Final Thoughts: AI Is a Tool, Not an Operator
AI is one of the most powerful tools ever created, but infrastructure operates on principles that AI cannot satisfy:
- determinism
- predictability
- strict safety boundaries
- explicit state management
- reliable change control
Using AI as an autonomous infra operator is dangerous - as real-world failures have already shown.
But using AI as an assistant for code generation, analysis, documentation, and troubleshooting?
That’s where AI truly shines.
The future isn’t AI replacing infrastructure engineers.
The future is infrastructure engineers who use AI - safely, carefully, and with the right guardrails.
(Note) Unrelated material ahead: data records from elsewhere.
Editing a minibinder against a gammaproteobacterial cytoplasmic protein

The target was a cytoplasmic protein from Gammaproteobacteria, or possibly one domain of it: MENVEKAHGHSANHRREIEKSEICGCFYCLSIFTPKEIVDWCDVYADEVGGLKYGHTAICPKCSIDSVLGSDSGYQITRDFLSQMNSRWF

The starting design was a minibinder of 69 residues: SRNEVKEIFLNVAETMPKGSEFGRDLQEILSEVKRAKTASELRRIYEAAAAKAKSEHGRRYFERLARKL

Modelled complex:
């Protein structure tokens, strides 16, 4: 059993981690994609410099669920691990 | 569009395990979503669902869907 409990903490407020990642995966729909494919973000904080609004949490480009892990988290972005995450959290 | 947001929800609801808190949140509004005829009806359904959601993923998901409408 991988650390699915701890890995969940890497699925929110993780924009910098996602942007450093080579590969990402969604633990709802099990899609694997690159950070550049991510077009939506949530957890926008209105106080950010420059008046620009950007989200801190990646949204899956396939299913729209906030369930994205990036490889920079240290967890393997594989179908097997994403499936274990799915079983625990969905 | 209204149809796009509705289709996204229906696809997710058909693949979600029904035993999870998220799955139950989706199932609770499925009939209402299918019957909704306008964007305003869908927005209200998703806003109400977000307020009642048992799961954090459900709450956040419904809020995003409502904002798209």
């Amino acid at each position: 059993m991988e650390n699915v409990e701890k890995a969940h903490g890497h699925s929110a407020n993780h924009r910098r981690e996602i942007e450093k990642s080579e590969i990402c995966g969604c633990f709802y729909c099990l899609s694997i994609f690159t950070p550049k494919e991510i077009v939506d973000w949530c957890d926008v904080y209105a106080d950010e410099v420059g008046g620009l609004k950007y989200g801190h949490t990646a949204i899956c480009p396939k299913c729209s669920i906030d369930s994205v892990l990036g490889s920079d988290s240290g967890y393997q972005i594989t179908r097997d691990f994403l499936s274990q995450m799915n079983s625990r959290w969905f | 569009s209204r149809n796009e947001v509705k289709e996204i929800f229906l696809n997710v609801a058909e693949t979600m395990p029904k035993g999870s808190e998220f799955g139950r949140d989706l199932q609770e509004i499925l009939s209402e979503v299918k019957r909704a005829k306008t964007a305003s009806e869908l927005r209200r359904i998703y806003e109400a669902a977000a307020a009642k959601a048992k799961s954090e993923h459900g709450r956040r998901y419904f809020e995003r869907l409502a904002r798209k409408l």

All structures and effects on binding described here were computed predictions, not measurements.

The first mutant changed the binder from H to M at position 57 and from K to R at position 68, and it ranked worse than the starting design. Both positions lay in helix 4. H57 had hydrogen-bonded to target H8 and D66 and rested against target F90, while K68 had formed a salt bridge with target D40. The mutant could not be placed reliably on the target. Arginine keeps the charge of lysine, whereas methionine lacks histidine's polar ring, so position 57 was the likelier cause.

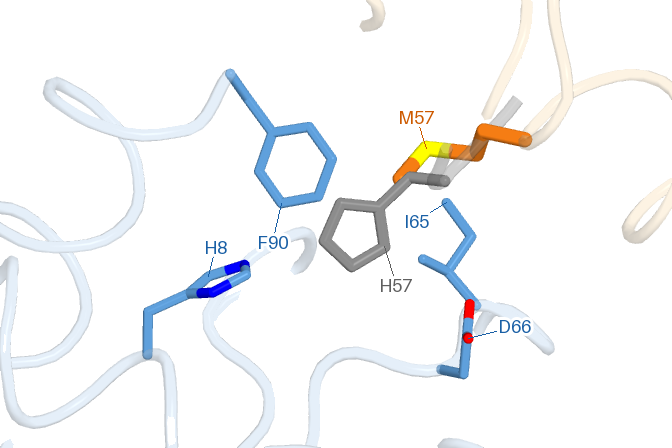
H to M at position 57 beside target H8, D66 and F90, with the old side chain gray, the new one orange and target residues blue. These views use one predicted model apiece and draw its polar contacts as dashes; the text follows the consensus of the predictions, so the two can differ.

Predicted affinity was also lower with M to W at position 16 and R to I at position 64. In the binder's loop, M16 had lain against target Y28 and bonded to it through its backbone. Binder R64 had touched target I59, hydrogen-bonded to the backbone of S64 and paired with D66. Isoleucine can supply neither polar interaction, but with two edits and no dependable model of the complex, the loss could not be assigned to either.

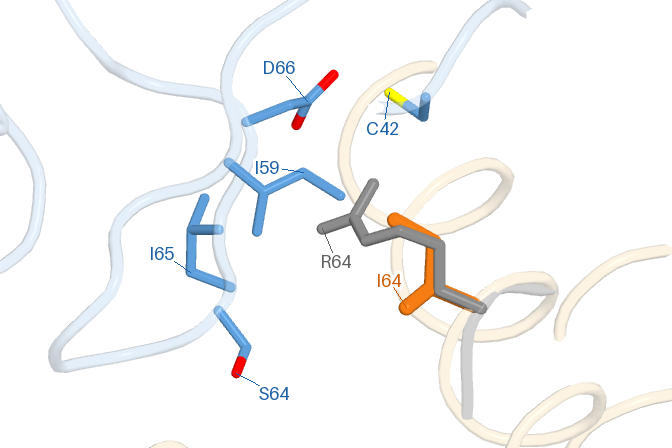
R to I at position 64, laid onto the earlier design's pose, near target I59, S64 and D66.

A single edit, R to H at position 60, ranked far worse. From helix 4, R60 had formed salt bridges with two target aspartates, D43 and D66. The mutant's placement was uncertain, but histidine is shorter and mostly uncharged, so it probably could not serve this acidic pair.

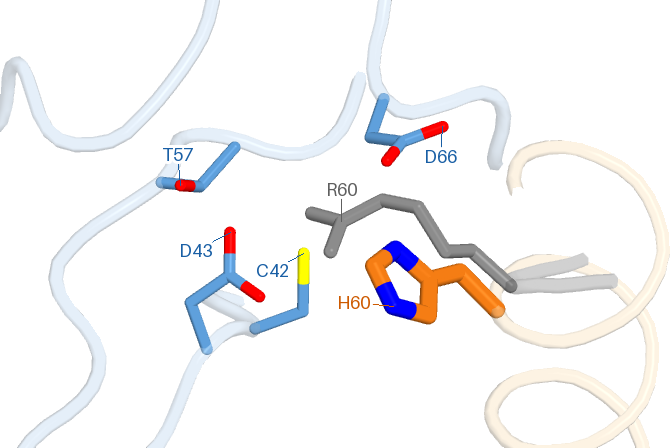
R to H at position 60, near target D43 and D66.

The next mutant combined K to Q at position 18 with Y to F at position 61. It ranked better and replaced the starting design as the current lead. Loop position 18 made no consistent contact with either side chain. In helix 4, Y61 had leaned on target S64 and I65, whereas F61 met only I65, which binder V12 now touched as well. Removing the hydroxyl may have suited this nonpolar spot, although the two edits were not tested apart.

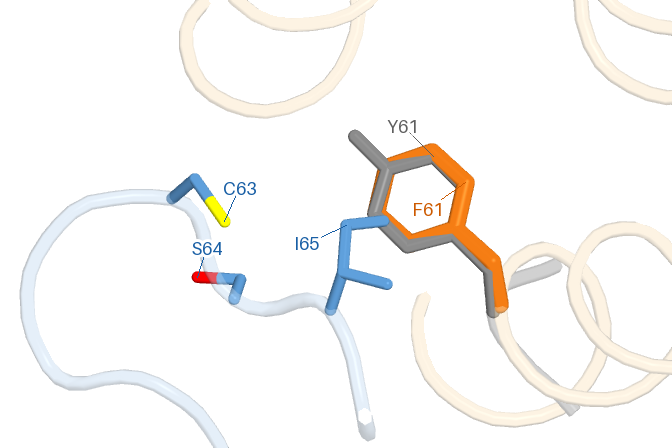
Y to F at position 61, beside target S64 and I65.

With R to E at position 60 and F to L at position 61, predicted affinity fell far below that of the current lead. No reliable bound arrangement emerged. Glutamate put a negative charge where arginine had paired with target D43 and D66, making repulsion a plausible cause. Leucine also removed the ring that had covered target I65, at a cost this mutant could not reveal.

And a Final Note of Caution
The danger of engineering complacency is real with AI. Several recent studies, like the one from MIT reported on here show that AI dulls our critical thinking skills.
There are many reasons for that, but a big one is that it's an almost perfect SEP Field (Somebody Else's Problem). Once we hand responsibility for infrastructure management to AI, we can easily check off the task as no longer relevant to us.
Lack of code review depth on an application can lead to increased test failures and development cycles. In IaC it can lead to disaster.